Quand on a, comme en 2006, une facture énergétique de 44 milliards de DH et, en face, des déficits sociaux énormes à  résorber, il y a des choix qui s’imposent : l’économie d’énergie est aujourd’hui une nécessité.

Longtemps, les préoccupations énergétiques ont été réduites au seul souci de répondre par une politique de l’offre aux exigences de la demande. Avec les niveaux atteints par les prix des combustibles, dans un contexte de dépendance quasi totale de l’extérieur, la marge de manœuvre qui consiste à agir sur l’offre pour satisfaire une demande sans cesse en augmentation, faiblit dangereusement. Moyennant quoi, il est plus qu’urgent d’inverser les termes de cette équation : la variable d’ajustement devrait être désormais la demande, ou plus exactement la gestion de la demande.

C’est au minimum un non-sens économique que de ne pas tirer profit des immenses gisements d’économie d’énergie, rendue aujourd’hui possible par les développements à la fois des technologies et du savoir-faire. Les pouvoirs publics, dans leur nouveau rôle de facilitateur et de régulateur de l’activité économique, gagneraient à promouvoir cette démarche en mettant en place des mécanismes d’incitation, qu’ils soient fiscaux, réglementaires ou autres. L’Europe, pourtant mieux lotie que le Maroc en ce domaine, a fait de l’efficacité énergétique une des méthodes- clés pour relever le défi de la hausse des prix des combustibles. Les directives qu’elle a édictées dans les domaines du bâtiment et de la cogénération, pour ne citer que cela, vont dans ce sens.

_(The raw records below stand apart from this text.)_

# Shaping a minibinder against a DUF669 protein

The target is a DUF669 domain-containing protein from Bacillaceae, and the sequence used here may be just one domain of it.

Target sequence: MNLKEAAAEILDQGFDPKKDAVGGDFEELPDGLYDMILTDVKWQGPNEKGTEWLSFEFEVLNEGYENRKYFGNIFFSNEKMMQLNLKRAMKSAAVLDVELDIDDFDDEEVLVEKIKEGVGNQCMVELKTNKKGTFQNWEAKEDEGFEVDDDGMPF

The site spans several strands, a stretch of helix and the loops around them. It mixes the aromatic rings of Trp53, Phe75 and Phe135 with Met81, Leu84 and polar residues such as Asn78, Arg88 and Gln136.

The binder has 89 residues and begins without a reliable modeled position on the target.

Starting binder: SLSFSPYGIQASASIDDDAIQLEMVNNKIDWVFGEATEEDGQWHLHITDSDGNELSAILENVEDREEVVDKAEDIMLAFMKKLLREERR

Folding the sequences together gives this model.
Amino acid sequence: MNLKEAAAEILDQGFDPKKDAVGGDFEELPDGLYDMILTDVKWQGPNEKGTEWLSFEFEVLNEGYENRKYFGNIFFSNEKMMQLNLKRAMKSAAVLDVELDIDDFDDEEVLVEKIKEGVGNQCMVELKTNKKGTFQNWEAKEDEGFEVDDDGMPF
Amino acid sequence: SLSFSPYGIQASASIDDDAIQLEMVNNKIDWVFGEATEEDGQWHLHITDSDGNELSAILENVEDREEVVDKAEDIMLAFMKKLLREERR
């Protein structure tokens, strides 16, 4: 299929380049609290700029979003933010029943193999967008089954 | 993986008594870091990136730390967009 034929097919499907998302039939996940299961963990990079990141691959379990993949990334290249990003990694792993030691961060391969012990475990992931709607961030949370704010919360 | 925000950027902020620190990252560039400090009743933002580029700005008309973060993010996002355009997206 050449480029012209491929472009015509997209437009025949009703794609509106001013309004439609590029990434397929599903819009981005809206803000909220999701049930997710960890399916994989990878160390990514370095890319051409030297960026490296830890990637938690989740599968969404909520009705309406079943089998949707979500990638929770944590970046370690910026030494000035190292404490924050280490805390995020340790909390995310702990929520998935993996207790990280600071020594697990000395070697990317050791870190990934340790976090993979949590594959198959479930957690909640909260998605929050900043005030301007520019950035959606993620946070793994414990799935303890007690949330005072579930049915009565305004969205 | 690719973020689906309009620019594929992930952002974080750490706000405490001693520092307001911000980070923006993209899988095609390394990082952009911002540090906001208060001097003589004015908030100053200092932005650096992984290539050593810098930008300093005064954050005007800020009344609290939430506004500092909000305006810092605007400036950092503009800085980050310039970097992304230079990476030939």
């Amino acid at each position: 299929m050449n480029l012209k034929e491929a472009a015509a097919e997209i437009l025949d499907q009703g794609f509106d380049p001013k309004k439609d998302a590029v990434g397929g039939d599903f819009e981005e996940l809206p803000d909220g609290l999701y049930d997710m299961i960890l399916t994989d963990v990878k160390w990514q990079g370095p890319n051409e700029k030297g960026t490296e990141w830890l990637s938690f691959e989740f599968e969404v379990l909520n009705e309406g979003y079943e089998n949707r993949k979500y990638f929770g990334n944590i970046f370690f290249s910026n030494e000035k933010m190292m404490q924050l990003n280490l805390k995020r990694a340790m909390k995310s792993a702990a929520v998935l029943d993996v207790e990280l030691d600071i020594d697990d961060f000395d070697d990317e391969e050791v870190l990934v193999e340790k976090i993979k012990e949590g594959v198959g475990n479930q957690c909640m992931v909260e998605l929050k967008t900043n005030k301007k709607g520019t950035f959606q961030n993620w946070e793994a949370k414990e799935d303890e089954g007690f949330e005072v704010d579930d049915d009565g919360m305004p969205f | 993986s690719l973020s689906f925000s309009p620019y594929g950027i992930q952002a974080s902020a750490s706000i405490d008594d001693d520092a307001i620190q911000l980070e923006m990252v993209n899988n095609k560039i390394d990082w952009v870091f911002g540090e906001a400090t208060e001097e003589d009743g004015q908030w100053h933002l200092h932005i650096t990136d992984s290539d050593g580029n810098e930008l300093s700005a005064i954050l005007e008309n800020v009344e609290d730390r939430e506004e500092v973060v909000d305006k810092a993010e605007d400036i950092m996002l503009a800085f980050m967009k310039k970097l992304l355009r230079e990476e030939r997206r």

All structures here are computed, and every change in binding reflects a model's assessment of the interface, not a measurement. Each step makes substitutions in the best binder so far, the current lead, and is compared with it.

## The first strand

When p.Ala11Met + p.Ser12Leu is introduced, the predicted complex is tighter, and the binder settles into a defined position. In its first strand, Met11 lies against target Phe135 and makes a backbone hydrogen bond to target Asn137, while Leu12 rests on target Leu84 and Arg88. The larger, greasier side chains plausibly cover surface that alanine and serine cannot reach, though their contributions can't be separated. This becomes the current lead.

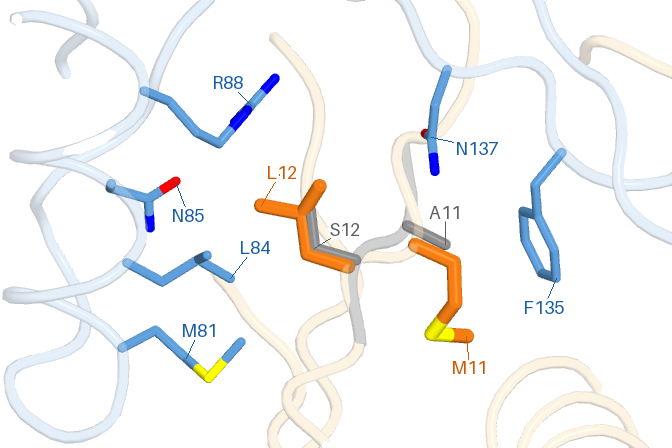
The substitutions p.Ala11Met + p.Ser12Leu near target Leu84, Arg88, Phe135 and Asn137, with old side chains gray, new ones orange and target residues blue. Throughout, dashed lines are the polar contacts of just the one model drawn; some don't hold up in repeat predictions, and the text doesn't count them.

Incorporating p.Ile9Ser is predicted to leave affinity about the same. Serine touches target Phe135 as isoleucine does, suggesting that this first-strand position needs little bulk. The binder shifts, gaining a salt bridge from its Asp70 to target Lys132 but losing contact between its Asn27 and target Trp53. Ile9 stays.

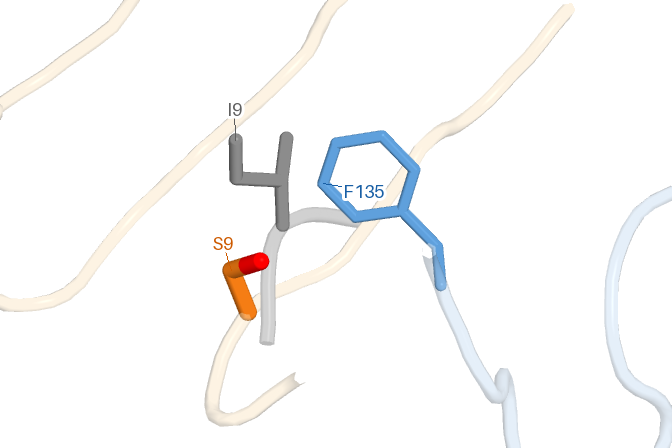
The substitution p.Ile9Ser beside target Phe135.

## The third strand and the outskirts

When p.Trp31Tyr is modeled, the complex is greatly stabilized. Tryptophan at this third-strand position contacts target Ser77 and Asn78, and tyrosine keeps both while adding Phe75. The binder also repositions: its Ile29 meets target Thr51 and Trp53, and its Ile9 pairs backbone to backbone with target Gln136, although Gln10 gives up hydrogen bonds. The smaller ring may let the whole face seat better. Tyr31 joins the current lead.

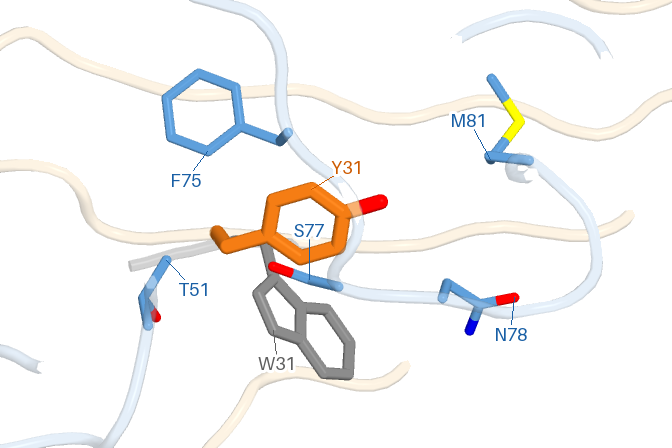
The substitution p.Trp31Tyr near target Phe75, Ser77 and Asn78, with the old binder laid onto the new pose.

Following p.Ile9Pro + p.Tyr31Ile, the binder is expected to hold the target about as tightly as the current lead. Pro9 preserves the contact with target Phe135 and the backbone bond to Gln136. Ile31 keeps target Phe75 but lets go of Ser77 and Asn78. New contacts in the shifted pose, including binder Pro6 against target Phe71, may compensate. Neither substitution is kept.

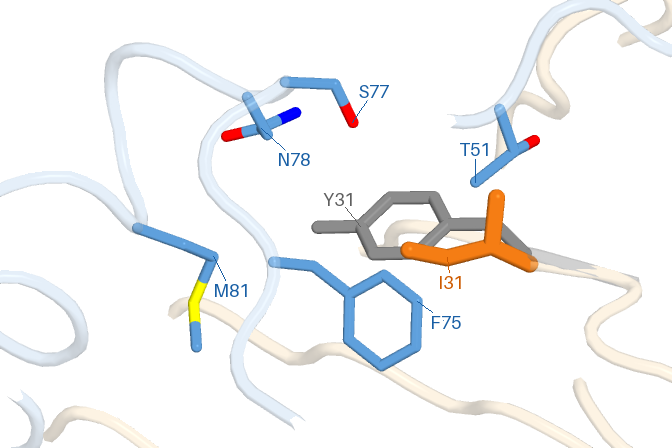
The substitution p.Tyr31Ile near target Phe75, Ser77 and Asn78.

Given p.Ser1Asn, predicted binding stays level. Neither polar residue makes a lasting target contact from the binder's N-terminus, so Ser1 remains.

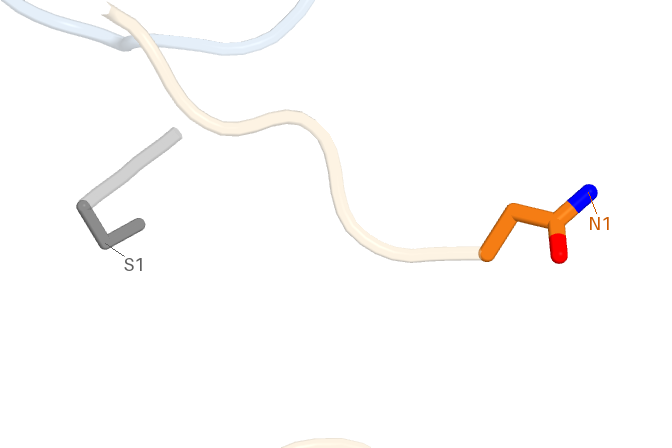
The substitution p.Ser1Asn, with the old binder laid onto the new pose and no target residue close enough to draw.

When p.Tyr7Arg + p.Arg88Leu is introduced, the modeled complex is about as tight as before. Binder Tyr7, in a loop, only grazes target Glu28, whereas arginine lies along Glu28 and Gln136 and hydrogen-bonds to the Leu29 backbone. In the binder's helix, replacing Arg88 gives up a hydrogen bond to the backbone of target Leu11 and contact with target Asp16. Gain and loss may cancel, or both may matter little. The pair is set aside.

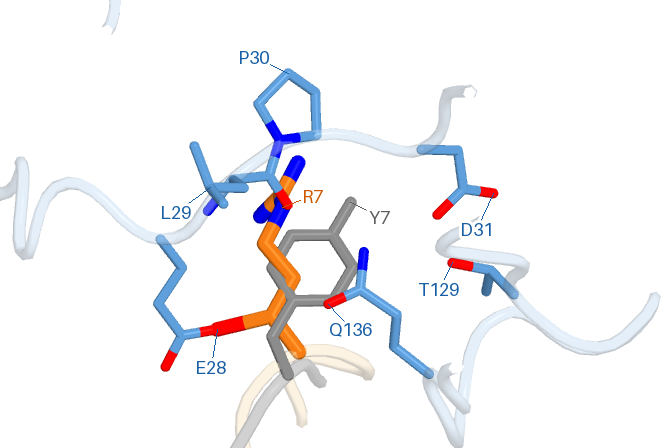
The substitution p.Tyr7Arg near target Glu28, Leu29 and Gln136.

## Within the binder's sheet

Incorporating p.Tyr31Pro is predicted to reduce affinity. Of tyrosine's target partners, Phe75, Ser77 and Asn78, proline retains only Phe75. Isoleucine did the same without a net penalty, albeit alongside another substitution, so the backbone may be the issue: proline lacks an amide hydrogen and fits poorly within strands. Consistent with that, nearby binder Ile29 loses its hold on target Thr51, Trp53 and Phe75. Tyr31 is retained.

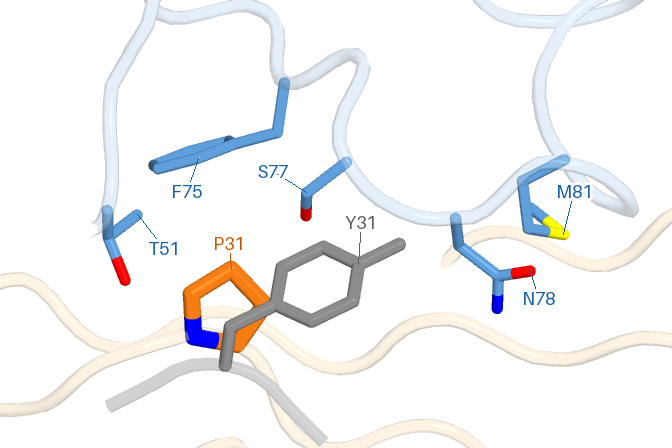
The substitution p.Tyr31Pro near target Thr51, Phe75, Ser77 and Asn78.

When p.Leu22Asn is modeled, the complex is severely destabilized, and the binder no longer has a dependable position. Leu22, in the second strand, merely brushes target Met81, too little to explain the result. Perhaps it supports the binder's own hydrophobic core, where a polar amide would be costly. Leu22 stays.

C’est que, désormais, la preuve est faite qu’un investissement dans la maîtrise de l’énergie est nettement plus rentable, pour toute la collectivité, qu’un investissement dans une centrale électrique, par exemple. Un kWh économisé est non seulement un gain pour le consommateur, mais aussi un investissement évité (voir détail en page 48). Des études menées par l’Union européenne ont même estimé qu’un million de dollars investis dans l’efficacité énergétique crée entre 12 à 16 années de travail direct, contre 4,1 années de travail pour le même investissement dans une centrale à charbon. Ne parlons pas de l’impact positif sur l’environnement, cette exigence n’est pas encore entrée dans les mœurs, mais ça viendra !

Quand on a, comme en 2006, une facture énergétique de 44 milliards de DH et, en face, des déficits sociaux énormes à résorber, il y a des choix qui s’imposent.